You can donate to a fund for the victims, organized by Equality Florida, here.

12 thoughts on “Orlando

  1. (Also, not sure if this is necessary, but I’d like to request that comments be about the specific question I asked & not the many other important issues people are discussing w/r/t this shooting. I’d like this to be a pretty focused discussion. Thanks you guys.)

  2. “pray for the victims and their families, for the killer’s family, and for the killer himself”

    I think that will the standard response in the majority of churches (including evangelicals) – not that LGBT news sites or bloggers will admit/report it.
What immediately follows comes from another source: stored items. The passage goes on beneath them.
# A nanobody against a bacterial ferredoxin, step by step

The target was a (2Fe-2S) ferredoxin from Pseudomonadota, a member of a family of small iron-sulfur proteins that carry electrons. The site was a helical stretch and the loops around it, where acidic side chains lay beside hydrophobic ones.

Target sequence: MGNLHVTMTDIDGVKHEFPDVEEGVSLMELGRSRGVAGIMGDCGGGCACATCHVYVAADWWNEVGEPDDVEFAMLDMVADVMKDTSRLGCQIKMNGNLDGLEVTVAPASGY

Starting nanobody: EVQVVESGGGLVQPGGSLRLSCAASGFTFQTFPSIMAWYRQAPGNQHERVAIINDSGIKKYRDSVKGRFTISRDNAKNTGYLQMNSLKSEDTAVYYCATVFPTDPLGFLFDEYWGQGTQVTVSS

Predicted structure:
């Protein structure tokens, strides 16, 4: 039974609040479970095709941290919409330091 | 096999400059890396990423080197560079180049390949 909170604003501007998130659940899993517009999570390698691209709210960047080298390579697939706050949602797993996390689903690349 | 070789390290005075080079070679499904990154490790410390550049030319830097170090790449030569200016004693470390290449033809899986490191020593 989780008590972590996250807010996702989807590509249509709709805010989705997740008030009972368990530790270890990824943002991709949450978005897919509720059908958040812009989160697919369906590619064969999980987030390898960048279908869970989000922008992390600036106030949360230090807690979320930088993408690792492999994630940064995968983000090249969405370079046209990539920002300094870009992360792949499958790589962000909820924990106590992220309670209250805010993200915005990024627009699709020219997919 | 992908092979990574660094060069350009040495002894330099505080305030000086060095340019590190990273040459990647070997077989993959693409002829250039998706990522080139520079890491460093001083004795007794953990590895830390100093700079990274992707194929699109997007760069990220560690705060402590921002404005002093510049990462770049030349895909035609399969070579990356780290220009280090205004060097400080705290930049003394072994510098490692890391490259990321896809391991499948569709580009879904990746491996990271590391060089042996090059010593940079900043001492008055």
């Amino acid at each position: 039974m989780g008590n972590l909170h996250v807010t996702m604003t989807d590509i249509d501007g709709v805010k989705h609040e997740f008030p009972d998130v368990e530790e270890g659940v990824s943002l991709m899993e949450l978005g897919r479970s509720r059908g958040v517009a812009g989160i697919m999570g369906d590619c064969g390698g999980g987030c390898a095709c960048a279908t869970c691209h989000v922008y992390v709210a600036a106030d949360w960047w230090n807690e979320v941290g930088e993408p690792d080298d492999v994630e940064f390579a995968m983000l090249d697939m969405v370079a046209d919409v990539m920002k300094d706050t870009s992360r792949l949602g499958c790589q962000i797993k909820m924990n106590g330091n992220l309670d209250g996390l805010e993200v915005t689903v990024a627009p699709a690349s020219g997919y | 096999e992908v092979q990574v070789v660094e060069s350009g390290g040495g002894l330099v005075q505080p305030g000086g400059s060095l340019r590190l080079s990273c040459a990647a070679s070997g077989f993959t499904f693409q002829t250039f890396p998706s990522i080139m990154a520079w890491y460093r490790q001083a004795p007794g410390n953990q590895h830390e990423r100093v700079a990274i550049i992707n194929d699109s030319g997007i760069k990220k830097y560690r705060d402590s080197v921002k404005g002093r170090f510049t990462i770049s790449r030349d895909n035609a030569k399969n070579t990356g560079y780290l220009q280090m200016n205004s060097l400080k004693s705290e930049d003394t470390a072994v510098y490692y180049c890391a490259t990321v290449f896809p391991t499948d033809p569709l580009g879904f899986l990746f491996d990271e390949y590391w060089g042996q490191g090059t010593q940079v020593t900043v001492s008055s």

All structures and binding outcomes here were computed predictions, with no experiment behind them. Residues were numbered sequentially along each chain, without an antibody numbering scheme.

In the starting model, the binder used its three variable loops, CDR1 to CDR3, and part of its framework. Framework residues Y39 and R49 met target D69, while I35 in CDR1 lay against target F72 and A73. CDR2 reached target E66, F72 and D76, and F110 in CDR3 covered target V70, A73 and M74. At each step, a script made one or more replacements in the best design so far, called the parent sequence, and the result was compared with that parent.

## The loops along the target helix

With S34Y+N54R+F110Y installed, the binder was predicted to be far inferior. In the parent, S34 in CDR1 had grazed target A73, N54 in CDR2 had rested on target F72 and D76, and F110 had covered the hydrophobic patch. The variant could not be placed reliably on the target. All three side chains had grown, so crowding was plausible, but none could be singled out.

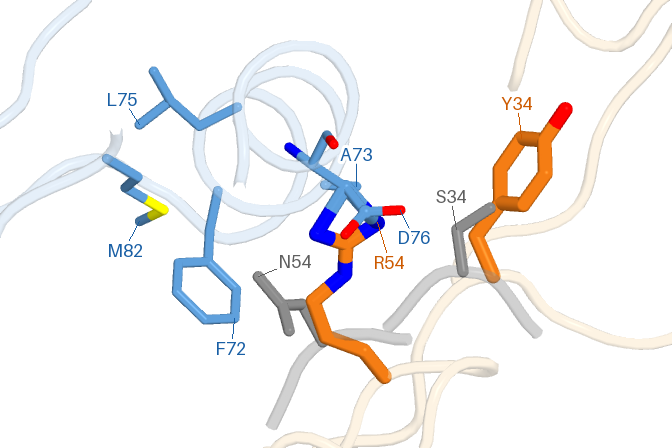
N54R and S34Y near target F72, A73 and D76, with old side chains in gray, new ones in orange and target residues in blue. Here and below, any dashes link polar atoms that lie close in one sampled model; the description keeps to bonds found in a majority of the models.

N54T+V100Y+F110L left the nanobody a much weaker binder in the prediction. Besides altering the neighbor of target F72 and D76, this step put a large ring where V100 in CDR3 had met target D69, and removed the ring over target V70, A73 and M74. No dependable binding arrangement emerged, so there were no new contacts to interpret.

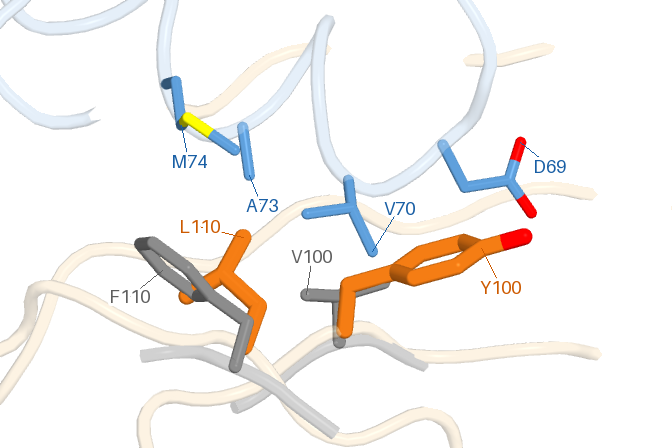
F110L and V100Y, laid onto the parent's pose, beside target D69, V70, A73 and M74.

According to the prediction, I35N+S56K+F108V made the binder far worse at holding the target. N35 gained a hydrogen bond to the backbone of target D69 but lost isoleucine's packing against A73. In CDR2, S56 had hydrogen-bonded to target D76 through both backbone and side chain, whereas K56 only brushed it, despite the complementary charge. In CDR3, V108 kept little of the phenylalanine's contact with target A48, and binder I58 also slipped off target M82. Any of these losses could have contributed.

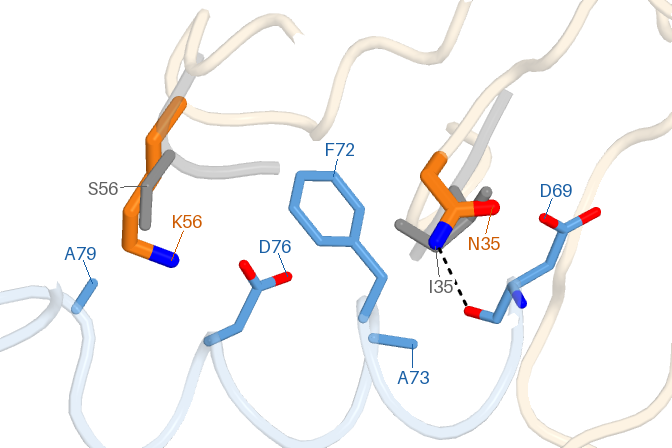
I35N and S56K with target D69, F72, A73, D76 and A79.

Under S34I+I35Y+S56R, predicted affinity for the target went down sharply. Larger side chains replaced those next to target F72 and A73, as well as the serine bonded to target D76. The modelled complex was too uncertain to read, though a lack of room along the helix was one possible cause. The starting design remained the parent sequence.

    It’s your call to restrict the question but making it all about how Christians respond to LGBT targeted Islamist atrocity is pretty much handing the entire narrative to the regressive PC obsessed Left

    • I’m not sure I understand what you mean. PC obsessed people would not use the phrase “Islamic atrocity”; they would be reluctant to associate Islam–or any of their favored minorities–with anything negative. They would claim the murders were a result of individual pathology alone.

      • Yeah I’m using those words. The PC crowd wouldn’t. At the moment, the LGBT Left are doing everything they can to make it seem that conservative Christians are in some way partly responsible for this tragedy (whilst ignoring the killers own stated allegiances/motive). Other than prayers I don’t think Christians need to do anything. Of course, they can if they want to.

      • Hi–this is a reply to both of you. I get that we are all trying to figure out the best overall responses to a terrible event, but I asked people to confine their comments to the specific question of what their churches are doing. This is not the place for debates or for other issues. Please don’t continue in this vein here. Thanks very much.

      • Hey all. I wonder whether your churches and local ministries offered any response to the horrific massacre in Istanbul?

        Same motive, same ideology but no tweets, vigils or prayers for the victims and their families? Oh and Istanbul Pride was shut down last week and those who did show up tear gassed in case it “provoked” an “extremist” response.

  3. We took time to pray for the victims and their families during our “prayers of the people” segment of worship. And then after our musical worship I took space to talk about how we must allow horrific acts such as this to impact our hearts and move us to prayer as we learn how to bear burdens for those who are hurting. We must learn how to weep with the worlds weeping. We talked about how easy it is to become passive when confronted with unspeakable evil, especially when so many such acts are reported to us by media on a daily basis. My deepest desire is that the church I lead would be known for our costly identification with those who suffer in this way. LORD have mercy.

  4. Yes, our church in New Jersey offered prayers for the victims and their families during Mass. One thing I did notice (I hope this is not too off topic) is that among my Facebook friends, there was not an overwhelming outpouring of “prayers for the victims”. Most of them are very devout Catholics and strong Christians. I am wondering if they are not sure how to express their prayers without sounding that they support the gay lifestyle. However, I was very consoled and encouraged to hear from Pope Francis and the US bishops urging us all to pray.
    “The merciful love of Christ calls us to solidarity with the suffering and to ever greater resolve in protecting the life and dignity of every person.” Archbishop Joseph E. Kurtz

  5. I am only aware of 4 churches in my local small town area that posted anything in relation to Orlando. This was yesterday evening and I only looked at 48 churches. One was the Salvation Army deploying a food truck for the rescue workers. The other three were a church who expressed sympathy and prayers.